Iceland is the favorite country of those who say currency devaluation and capital controls are essential tools for countries battling debt crises. After the island nation’s banks, whose assets had reached 14 times its gross domestic product, went bust in 2008, Iceland’s government separated the banks’ foreign clients — who had invested in Iceland in search of relatively high yields — from domestic depositors; it froze payments to the foreigners and transferred the domestic clients’ assets to nationalized successor banks. That allowed the country — with assistance from the International Monetary Fund — to rebuild its financial and fiscal systems. Icelandic banks have head-spinning capital ratios (30.2 percent for Landsbankinn, the heir of Landsbanki, one of the lenders that crashed in 2008) because supervision has tightened substantially and perhaps because Iceland is the only nation that jailed big bankers after the financial crisis. The government closed last year with a bumper fiscal surplus.

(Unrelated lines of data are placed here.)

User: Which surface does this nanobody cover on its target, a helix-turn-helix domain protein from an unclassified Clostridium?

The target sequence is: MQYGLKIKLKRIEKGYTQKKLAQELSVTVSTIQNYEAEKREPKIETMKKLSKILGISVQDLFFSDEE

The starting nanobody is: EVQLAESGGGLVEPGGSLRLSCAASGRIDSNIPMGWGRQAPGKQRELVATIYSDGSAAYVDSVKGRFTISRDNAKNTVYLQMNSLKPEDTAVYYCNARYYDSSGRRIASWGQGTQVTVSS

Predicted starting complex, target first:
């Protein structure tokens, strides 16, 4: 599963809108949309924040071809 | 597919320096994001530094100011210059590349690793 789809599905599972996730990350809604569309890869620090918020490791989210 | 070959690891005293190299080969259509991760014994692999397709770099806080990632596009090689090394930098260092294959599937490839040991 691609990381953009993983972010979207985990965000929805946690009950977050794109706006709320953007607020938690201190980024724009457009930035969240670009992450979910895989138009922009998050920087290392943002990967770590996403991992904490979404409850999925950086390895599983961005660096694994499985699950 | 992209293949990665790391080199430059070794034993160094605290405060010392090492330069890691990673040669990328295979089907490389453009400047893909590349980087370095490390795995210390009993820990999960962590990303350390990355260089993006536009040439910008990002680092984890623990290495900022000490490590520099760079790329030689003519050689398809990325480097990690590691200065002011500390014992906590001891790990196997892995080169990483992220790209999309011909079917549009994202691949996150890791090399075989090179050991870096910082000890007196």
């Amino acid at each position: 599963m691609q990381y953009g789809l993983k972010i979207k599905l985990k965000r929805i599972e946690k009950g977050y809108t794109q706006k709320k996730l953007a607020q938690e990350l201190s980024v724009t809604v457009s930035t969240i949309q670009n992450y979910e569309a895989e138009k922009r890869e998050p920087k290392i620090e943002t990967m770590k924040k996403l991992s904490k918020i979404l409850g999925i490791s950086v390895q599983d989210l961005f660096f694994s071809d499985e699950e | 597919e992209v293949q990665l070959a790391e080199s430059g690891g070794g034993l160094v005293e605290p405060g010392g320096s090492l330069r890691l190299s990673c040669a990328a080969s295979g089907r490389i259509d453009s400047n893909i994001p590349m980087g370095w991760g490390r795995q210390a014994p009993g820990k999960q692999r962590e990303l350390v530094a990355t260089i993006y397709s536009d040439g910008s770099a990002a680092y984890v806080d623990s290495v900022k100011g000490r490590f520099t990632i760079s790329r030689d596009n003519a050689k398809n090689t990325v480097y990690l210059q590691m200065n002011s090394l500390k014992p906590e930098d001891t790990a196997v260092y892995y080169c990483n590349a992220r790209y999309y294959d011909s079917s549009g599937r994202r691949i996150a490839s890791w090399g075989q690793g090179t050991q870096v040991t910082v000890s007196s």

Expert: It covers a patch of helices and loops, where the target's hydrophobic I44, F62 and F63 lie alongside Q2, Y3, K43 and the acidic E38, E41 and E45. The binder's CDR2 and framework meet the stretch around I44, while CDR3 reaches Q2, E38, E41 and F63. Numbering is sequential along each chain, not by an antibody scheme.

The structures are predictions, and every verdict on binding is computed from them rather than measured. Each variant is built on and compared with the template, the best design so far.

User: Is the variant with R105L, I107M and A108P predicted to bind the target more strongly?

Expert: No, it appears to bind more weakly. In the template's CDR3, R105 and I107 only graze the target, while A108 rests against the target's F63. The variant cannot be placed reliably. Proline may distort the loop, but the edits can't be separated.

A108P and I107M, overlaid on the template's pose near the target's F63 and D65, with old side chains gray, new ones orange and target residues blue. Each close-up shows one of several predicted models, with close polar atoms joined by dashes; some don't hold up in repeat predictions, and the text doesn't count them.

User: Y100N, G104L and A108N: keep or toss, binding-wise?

A weak krona also helped set up a tourism boom (the filming of Game of Thrones at some Icelandic locations didn’t hurt, either), which is probably the biggest single factor that contributed to economic growth and unemployment reduction. In 2015, the latest year for which these data are available, tourists spent 263 billion krona ($2.4 billion) in Iceland — about 21 percent of the country’s GDP for that year. That was a 33.5 percent increase on 2014. Employment in the tourism industry reached 24,600 last year, up 3,900 from 2015 and about 13.7 percent of Iceland’s total employment. Tourism has also spurred a construction boom; no wonder the Icelandic economy grew 7.2 percent last year and unemployment is down to 3 percent from crisis-era highs of nearly 9 percent.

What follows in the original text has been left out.